Für die anderen oben aufgeführten Teilbereiche werden ähnlich wie im Bereich "Arbeitsmarkt und Beschäftigung" - leider etwas unverbunden - ausgewählte statistische Erhebungen sowie Erfahrungsberichte aus den verschiedenen Ländern vorgestellt.
Außerdem dokumentiert und kommentiert der Bericht Entwicklungen in der europäischen Politik im Umgang mit ethnischen Minderheiten und Migranten.

In der Einschätzung des ENAR lassen sich im Berichtszeitraum generell folgende Tendenzen feststellen:

  1. Nach Ansicht des Netzwerks beeinträchtigt die Wirtschaftskrise die Situation von Migranten und ethnischen Minderheiten negativ: Die allgemeine Unsicherheit provoziere Ängste, die sich in rassistischem Verhalten niederschlügen. Überdies stünden aufgrund der Krise weniger finanzielle Mittel zur Bekämpfung von Rassismus und Xenophobie zur Verfügung.
  2. Mit Besorgnis wird auf den Erfolg nationalistischer Parteien in Großbritannien, Dänemark, Ungarn, Griechenland und Polen hingewiesen und auf die Zunahme rassistisch motivierter Gewalt.
  3. Die Richtlinie zur Anwendung des Gleichbehandlungsgrundsatzes ohne Unterschied der Rasse oder der ethnischen Herkunft wird nach Ansicht des ENAR noch zu wenig in die Praxis umgesetzt.

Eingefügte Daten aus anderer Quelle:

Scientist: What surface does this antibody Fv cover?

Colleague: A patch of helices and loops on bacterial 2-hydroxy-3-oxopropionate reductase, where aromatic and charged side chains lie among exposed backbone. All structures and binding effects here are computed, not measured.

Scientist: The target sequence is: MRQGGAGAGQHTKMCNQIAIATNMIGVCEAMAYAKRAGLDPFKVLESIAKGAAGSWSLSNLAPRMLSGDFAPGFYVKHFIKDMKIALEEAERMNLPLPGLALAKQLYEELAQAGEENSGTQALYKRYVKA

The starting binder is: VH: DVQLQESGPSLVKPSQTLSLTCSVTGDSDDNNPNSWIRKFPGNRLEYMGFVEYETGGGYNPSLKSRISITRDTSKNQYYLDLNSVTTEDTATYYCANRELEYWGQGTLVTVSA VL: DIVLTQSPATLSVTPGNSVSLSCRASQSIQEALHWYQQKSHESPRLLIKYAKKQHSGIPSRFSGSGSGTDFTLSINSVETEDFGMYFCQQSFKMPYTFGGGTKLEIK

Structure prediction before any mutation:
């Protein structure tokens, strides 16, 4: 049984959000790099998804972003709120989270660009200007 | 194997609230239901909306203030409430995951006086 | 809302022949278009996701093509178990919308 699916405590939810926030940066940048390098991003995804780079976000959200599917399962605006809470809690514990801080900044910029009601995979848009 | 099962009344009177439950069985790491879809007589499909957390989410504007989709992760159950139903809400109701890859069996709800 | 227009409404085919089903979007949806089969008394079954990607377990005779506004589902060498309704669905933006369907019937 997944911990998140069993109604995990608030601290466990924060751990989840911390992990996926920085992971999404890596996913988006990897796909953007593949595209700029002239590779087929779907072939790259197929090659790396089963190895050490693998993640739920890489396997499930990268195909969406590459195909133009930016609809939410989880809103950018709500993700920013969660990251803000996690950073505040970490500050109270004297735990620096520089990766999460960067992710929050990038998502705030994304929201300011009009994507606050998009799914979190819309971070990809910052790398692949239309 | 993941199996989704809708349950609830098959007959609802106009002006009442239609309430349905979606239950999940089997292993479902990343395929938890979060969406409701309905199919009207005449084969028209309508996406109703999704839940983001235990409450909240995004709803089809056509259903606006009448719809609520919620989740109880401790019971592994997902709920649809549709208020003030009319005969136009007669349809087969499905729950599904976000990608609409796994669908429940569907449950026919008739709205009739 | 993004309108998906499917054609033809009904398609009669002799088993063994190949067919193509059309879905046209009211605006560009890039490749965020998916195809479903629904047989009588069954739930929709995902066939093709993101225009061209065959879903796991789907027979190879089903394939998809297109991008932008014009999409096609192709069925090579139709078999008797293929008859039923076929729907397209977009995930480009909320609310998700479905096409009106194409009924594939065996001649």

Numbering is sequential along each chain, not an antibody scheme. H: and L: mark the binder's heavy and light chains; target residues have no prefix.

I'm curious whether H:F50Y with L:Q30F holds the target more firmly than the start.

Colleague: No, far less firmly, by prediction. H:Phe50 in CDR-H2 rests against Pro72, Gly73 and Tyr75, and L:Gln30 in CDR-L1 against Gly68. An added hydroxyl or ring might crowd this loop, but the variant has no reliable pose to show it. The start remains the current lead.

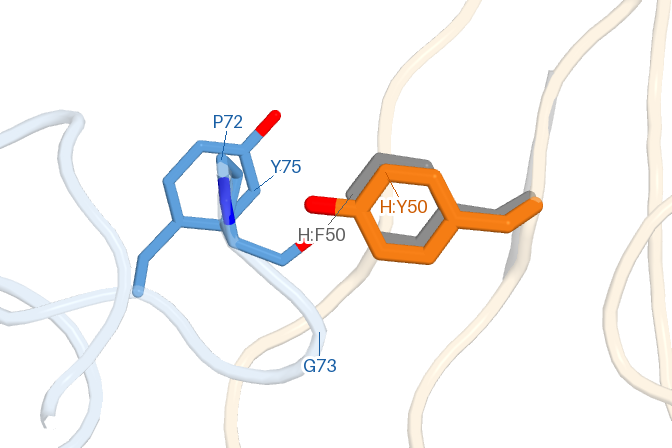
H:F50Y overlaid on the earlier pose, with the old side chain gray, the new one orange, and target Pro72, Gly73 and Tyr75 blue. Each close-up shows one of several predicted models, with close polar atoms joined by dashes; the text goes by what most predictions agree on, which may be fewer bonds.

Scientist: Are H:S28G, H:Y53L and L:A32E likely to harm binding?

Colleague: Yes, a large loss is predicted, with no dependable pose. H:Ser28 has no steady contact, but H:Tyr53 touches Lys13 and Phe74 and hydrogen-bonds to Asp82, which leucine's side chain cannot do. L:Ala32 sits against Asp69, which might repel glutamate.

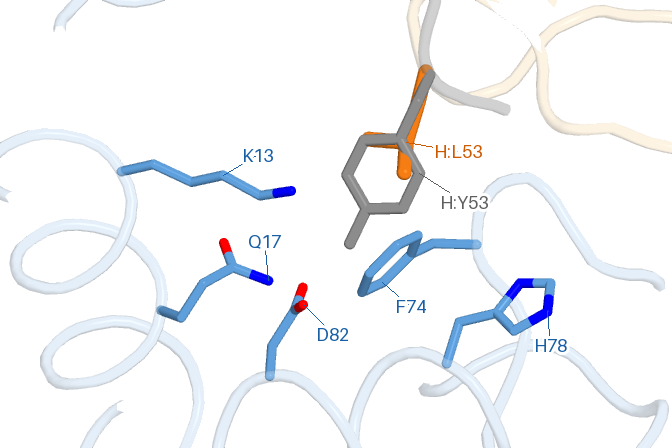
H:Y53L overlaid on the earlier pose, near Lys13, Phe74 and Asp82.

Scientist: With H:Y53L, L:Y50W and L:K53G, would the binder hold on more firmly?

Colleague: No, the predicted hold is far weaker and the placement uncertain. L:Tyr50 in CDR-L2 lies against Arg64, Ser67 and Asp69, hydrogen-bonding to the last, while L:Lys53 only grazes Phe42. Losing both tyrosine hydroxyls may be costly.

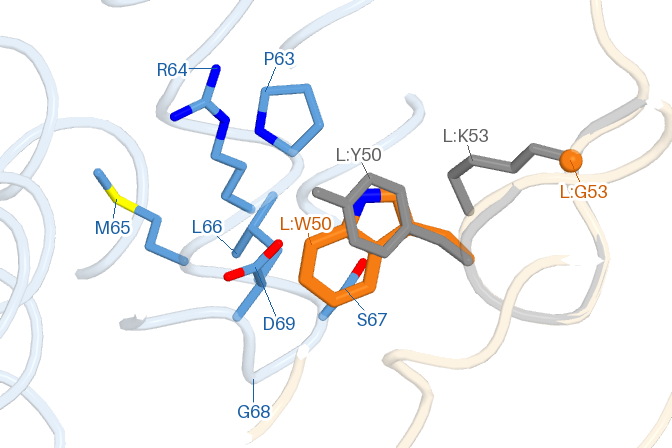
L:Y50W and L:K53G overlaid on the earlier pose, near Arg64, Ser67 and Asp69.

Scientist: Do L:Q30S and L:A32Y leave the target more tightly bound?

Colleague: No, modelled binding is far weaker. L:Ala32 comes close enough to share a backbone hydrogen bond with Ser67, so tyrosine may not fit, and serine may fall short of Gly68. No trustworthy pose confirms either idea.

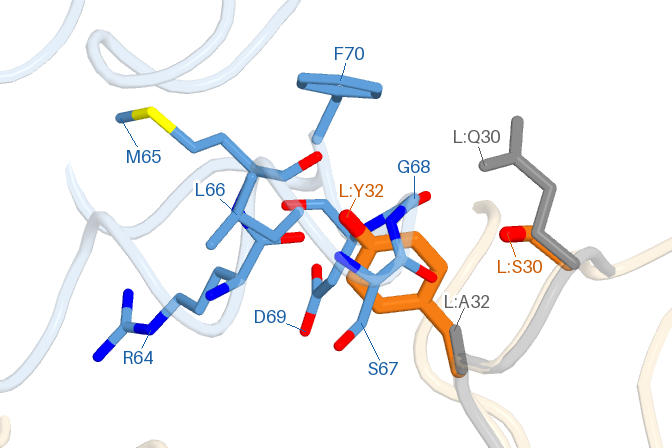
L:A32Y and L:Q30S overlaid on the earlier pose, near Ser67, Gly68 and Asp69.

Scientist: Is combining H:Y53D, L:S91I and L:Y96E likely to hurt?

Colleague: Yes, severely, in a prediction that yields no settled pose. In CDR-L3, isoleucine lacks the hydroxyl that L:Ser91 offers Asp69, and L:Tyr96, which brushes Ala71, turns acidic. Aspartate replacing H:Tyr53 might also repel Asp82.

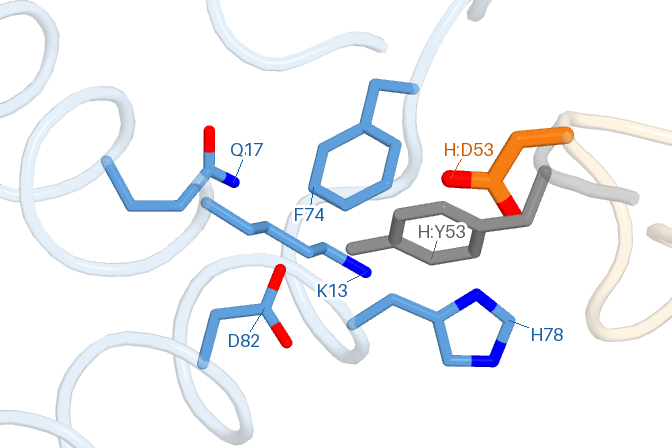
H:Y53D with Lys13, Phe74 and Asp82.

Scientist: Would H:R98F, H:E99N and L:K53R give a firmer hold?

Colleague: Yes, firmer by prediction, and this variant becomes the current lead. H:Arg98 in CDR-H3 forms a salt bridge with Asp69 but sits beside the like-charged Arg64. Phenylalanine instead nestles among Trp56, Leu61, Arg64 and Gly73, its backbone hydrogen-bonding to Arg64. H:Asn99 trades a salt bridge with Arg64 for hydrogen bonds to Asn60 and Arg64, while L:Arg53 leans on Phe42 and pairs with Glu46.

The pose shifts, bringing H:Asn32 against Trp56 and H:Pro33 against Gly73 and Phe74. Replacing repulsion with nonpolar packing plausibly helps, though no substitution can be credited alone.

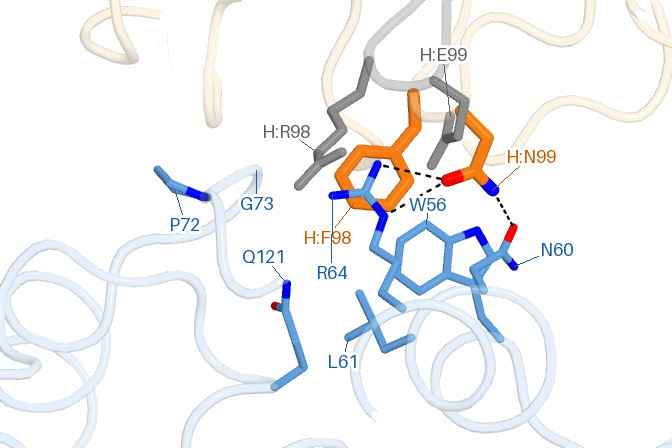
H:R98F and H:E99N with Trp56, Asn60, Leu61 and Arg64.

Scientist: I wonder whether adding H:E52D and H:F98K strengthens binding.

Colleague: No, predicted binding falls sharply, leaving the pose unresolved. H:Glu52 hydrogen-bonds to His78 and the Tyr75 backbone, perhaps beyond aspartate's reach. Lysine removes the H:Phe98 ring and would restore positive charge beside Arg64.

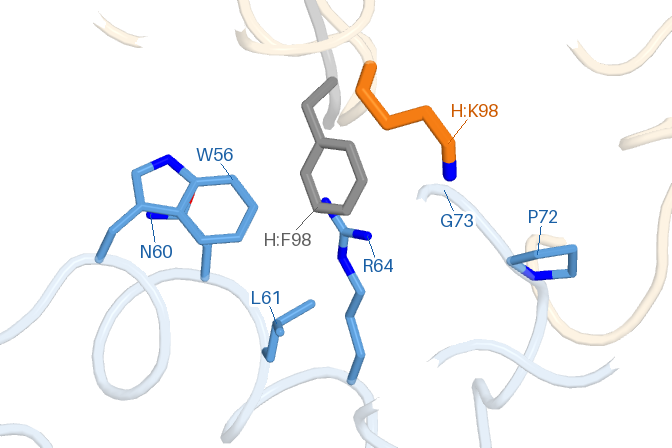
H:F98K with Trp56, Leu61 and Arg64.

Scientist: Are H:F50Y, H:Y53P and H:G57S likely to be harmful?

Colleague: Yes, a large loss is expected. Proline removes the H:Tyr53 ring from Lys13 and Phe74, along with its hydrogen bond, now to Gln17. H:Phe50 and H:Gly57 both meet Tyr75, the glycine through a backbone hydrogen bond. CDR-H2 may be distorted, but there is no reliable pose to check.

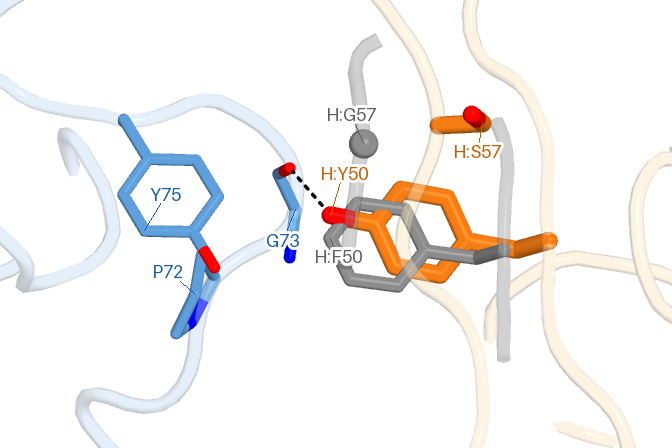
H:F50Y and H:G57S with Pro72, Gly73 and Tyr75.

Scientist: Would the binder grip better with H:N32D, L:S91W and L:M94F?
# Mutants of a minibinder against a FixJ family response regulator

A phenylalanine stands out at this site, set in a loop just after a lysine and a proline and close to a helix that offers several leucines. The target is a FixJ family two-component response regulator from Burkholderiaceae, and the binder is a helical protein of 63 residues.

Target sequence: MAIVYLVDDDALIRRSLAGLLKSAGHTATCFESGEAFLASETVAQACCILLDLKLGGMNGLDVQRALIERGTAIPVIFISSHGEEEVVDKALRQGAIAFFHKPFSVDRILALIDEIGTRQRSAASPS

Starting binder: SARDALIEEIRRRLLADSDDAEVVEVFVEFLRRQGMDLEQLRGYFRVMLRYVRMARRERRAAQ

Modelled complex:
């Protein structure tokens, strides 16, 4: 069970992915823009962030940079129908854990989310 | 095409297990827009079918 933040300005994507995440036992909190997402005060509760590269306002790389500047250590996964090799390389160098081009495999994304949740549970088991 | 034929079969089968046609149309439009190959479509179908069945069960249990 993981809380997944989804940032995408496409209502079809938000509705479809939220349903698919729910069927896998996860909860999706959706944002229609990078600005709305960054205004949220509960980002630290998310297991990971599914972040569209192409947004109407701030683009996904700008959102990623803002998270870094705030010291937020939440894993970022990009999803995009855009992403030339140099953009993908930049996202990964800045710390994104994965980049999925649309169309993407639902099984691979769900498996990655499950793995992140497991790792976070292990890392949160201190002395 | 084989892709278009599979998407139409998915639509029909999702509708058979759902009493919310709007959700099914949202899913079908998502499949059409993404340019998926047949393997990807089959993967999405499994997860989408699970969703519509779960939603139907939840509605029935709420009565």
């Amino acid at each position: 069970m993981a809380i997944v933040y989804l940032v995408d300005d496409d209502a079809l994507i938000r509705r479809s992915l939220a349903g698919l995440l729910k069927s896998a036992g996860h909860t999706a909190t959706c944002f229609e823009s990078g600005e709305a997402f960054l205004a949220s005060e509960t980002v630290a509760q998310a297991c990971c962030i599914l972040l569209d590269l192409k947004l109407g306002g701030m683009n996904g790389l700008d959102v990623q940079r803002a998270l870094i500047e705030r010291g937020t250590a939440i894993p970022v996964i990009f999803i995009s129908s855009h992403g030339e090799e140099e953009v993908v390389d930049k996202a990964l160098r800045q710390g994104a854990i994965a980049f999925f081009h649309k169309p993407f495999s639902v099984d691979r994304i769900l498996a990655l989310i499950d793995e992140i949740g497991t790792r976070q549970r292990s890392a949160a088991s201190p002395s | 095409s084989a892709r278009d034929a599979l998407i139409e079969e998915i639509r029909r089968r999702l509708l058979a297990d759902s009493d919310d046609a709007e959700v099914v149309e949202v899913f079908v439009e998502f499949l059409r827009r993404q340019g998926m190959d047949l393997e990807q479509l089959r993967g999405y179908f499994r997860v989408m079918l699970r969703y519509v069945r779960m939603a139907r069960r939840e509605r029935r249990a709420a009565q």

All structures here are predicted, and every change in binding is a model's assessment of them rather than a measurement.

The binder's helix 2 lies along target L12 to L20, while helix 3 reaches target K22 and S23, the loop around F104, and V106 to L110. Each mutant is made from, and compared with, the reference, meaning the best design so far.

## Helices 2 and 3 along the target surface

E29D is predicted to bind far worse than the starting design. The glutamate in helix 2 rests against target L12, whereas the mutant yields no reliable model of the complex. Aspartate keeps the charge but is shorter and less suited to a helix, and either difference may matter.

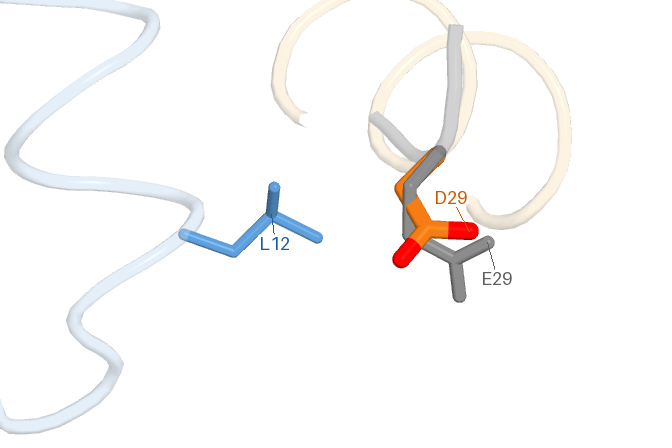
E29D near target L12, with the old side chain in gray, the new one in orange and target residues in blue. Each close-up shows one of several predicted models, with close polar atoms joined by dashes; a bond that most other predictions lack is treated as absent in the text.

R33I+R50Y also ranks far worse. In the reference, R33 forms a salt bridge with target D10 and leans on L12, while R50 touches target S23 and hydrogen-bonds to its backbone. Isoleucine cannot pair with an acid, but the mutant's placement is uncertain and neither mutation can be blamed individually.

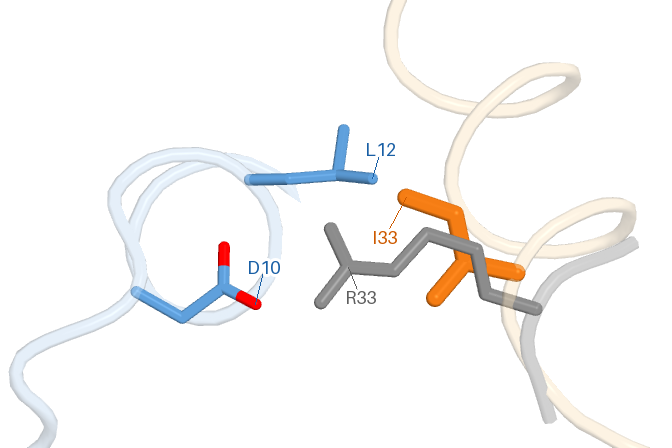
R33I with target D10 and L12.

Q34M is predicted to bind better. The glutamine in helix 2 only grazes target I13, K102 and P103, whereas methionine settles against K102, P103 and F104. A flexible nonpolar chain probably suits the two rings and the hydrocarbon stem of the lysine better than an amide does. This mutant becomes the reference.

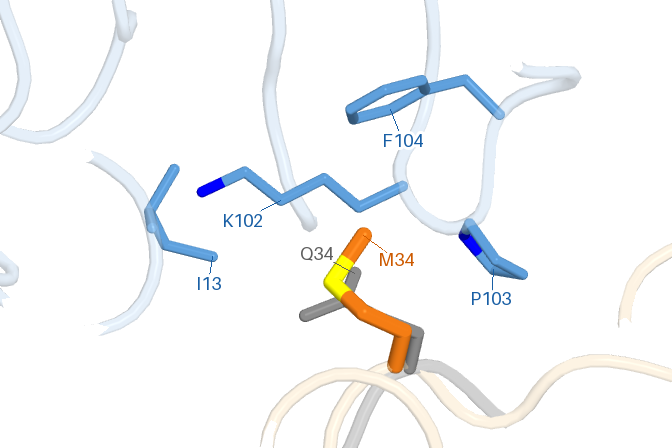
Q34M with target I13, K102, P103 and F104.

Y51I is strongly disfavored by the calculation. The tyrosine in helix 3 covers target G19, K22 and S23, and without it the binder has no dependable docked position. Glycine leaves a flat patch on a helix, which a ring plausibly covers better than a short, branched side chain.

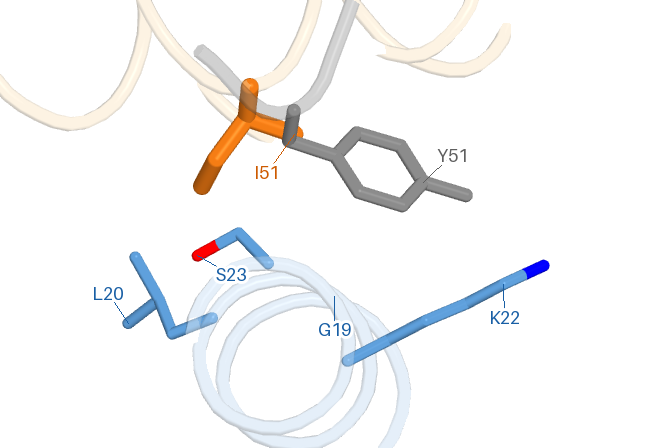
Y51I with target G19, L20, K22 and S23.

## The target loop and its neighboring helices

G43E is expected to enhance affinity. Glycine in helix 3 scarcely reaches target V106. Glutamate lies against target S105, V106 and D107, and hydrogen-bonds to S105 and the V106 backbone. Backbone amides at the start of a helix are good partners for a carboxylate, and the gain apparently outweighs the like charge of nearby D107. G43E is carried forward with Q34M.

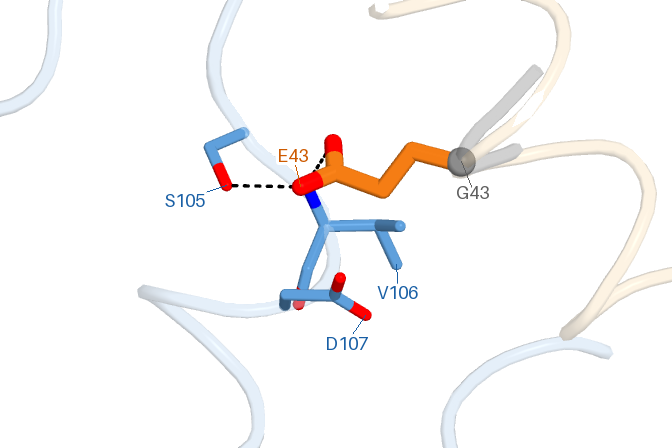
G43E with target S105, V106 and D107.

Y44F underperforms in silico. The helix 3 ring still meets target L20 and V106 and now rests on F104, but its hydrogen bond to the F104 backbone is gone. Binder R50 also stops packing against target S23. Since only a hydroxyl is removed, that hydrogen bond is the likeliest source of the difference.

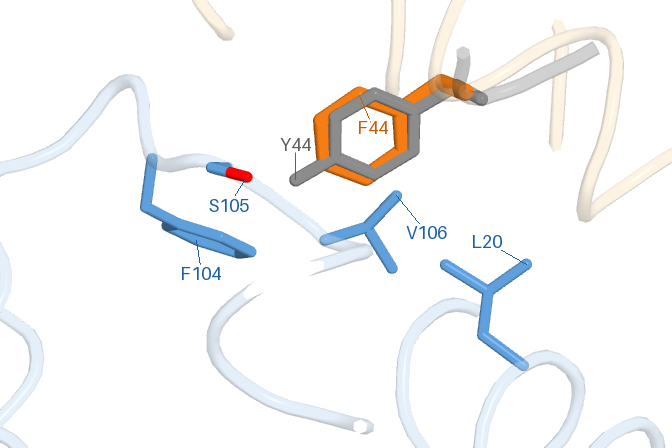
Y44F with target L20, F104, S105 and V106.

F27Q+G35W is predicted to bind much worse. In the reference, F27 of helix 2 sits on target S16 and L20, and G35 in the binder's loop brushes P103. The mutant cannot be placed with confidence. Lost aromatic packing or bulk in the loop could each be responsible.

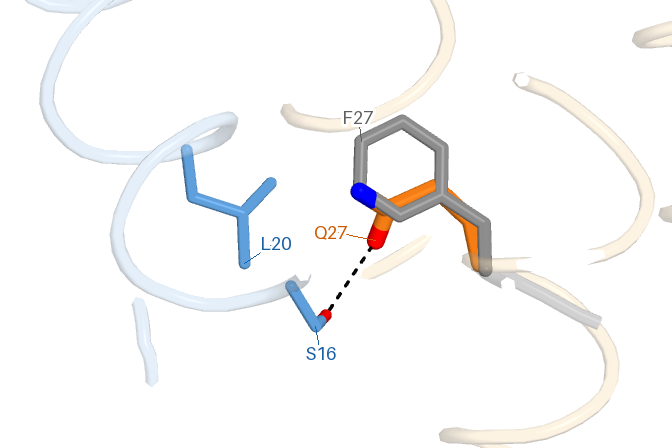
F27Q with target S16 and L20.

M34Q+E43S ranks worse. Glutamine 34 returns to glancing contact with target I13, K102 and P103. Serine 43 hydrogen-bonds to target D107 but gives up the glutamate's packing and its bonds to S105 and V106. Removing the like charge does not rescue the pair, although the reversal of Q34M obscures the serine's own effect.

  4. Schließlich setzt sich nach Beobachtung des ENAR zunehmend eine restriktive Migrationspolitik durch. Angehörigen ethnischer Minderheiten würde vorgeworfen, zu wenig für ihre Interessen einzutreten und sich kaum zu integrieren. Übersehen würde dabei, dass aufgrund von Diskriminierung und Gewalt im öffentlichen Raum deren gesellschaftliche Teilhabe erschwert oder ausgeschlossen ist.